By Paris Pippillion RES, CPT, RHPS
Whether you are a beginner starting a new training program or a seasoned athlete who wants to take their workout to the next level, goal setting is essential in governing the behavioral changes needed to achieve the desired results.
Excitement vs. Goal Setting
Regardless if you are trying to lose weight, increase performance, or follow doctor’s orders, there will be some level of excitement that motivates you in the beginning. Yet once the initial motivation dies down and the drive to the gym seems like a long drive down a dark country road, goal setting becomes that oasis in the desert. I know from experience.
Being a competitive bodybuilder, monitoring my progress through goal setting is one of the most important components to my success. Diets, workouts, and even schedules change during my 16 week program, yet the goals I set are what stays consistent and keeps me totally focused through the tough times.
Identify your Goal type
Let’s look at some ways to identify your goals. Goals can fall into 3 categories: Outcome goals, Performance goals, and Process goals (Weinberg & Gould, 2003 Foundations of sport and exercise psychology, 3rd Ed.).
- Outcome goals. Usually focus on the result or end of some activity like weight loss, getting into size 4 jeans or running a marathon.
- Performance goals. Goals of behavior or performance that is independent of their actions. For instance running a faster mile, learning how to swim, or a faster tennis serve.
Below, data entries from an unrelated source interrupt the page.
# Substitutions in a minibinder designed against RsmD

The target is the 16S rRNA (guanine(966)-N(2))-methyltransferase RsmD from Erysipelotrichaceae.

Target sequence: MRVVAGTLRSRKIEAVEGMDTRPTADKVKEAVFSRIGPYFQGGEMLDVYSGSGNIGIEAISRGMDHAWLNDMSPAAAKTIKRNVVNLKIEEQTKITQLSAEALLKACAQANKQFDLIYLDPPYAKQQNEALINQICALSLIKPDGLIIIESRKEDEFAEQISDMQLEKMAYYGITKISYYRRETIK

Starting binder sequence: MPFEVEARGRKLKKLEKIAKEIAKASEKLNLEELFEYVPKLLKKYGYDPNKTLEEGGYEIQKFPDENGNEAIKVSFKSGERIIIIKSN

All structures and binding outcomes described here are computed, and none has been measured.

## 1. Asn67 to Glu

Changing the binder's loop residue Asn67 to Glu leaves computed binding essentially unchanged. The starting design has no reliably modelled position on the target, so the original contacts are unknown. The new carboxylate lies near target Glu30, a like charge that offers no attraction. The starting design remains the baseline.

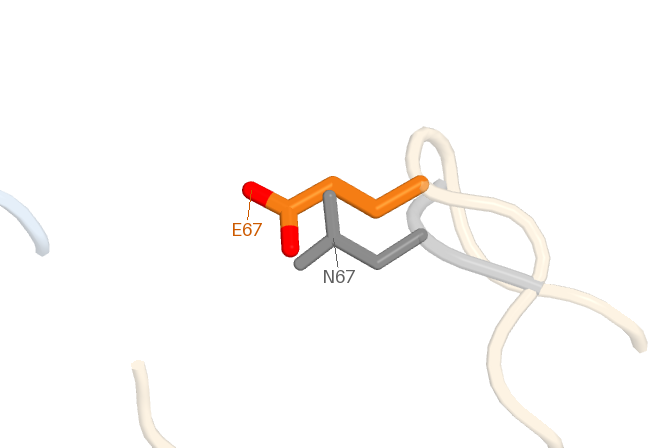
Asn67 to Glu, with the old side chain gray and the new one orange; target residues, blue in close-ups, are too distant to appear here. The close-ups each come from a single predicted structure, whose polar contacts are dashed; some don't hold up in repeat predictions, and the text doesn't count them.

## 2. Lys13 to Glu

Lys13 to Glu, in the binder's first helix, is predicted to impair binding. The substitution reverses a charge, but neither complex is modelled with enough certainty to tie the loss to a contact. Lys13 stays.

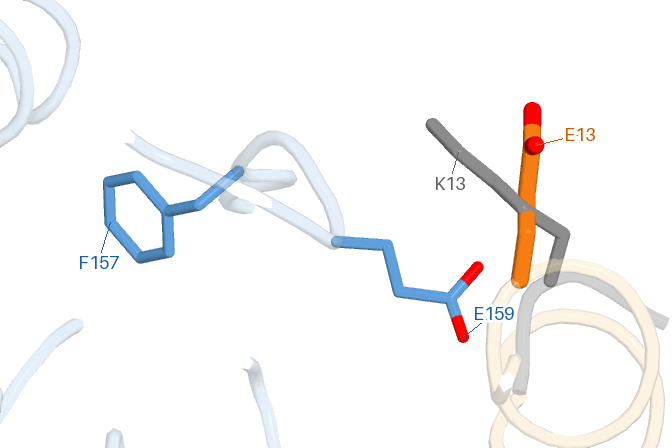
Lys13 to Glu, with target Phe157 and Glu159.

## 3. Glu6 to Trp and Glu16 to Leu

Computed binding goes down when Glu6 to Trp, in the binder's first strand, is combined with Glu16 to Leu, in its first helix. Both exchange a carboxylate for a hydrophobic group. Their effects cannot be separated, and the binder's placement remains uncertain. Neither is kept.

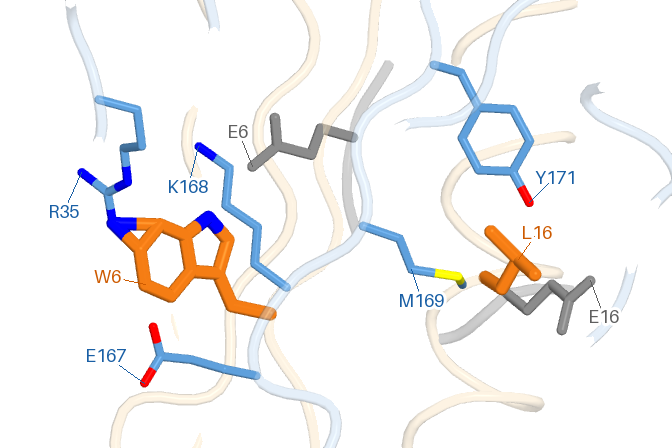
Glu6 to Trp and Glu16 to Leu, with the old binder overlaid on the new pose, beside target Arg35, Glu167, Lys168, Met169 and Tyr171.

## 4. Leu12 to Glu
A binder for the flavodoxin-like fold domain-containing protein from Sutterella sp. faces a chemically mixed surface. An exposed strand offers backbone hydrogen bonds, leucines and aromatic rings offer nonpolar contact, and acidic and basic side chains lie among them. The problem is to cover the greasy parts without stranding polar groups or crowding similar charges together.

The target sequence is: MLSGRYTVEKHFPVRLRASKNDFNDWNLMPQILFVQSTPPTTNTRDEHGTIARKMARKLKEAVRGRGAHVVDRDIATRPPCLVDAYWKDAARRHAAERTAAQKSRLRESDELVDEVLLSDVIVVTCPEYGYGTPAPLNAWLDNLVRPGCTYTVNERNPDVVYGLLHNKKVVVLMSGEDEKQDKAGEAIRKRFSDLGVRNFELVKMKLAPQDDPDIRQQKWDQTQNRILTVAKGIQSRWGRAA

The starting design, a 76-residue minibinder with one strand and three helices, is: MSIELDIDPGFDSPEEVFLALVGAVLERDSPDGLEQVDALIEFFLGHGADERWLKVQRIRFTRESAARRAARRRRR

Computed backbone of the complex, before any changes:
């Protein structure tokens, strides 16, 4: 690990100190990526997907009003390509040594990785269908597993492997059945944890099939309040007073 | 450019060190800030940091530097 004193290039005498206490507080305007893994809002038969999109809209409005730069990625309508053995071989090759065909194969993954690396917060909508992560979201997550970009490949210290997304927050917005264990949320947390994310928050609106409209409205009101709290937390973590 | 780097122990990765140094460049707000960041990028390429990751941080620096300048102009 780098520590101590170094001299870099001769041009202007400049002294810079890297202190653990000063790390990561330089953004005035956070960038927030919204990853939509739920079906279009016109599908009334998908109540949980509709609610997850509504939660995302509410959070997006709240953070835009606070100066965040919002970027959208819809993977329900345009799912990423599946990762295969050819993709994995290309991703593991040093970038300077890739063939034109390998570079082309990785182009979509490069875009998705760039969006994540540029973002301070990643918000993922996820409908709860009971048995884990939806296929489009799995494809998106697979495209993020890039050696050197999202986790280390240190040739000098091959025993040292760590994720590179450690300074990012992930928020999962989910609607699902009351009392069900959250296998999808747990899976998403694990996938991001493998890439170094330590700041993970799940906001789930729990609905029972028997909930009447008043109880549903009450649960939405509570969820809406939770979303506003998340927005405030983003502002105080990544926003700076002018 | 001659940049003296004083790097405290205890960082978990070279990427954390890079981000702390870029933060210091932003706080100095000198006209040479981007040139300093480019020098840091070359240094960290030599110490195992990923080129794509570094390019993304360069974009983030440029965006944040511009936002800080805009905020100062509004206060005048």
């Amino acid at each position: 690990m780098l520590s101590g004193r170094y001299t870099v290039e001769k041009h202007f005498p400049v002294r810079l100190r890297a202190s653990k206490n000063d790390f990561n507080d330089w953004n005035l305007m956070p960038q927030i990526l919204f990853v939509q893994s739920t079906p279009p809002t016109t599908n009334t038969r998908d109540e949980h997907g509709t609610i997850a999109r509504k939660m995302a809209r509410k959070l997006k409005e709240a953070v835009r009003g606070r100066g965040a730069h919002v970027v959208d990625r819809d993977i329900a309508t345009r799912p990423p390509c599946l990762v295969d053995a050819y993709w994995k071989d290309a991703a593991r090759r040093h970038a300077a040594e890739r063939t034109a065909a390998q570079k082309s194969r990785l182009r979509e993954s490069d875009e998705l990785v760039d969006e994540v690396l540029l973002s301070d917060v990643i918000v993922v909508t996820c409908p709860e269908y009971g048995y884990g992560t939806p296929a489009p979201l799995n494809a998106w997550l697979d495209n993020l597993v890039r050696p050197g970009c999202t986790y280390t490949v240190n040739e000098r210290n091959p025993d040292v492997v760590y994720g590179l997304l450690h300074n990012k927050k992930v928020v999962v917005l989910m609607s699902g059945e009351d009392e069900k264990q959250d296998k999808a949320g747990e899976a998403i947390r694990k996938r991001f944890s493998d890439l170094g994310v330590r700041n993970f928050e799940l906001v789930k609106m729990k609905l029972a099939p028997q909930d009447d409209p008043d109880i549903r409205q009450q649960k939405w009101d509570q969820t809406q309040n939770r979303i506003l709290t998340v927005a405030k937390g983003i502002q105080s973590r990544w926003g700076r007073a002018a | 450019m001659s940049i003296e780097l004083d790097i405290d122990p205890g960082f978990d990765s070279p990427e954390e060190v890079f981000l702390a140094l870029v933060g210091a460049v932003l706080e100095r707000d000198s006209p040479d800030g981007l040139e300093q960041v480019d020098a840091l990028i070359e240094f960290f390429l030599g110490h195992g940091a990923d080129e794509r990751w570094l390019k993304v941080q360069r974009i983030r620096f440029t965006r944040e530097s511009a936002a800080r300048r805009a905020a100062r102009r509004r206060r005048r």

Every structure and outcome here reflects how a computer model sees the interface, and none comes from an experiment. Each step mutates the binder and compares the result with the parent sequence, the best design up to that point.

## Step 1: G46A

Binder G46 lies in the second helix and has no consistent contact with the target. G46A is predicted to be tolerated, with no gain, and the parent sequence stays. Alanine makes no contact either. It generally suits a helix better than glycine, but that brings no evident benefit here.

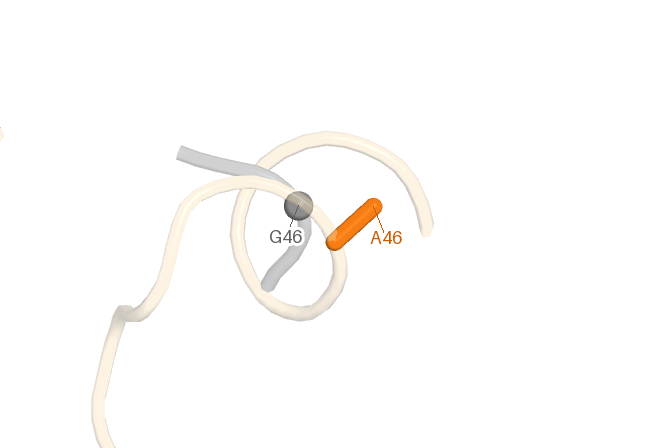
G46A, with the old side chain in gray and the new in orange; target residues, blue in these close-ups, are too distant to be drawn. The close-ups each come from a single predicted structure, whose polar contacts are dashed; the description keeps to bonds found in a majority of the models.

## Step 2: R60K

- Process goals. Emphasizes the action or qualities that one wishes to characterize behavior, such as learning how to work out without a trainer or controlling your breathing when swimming.
Approach your goals the S.M.A.R.T way
S.M.A.R.T is a great model for framing your goals. S-specific, M-measurable, A-action oriented, R-realistic, T-timely (Smith, H.W. 1994).
Let’s use the most common goals, which are Outcome goals, as a model.
S-specific. My goal is to lose 15 pounds in 15 weeks starting May 1 through August 9
M- measurable. How will I measure my goals?
- I will weigh and record my weight every 2 weeks.
- I will take my estimated body fat or measurements every 2 weeks using skinfold calipers or tape measure.
A-action oriented. Action plan.
- Park further away from the entrance and take the stairs instead of the elevator at work.
- Record my caloric intake to see if I can decrease calories for weight loss or perhaps increase calories for performance.
- I will do three to four 45 minute cardio sessions and 2-3 resistance training sessions a week.
- I plan to prepare all my meals early in the week so I can eat out less and control my protions.
R-realistic. My goal is realistic because:
- I have a trainer to help me exercise and be accountable.
- I have a plan of action that guarantees me to lose 1 pound a week.
T-timely.My program begins May 1 and ends August 9. I estimate 1lb weight loss a week which gives me a reachable 15lb in 15 weeks.
REMAIN FOCUS AND DON’T QUIT!
Goal setting is not a “try it to see if it works for you” idea. Using this goal setting system will help you remain focused, overcome distractions, and keep your workout exciting and more meaningful, thus increasing your chances of success.
Get Active, Train Hard, and Live Healthy!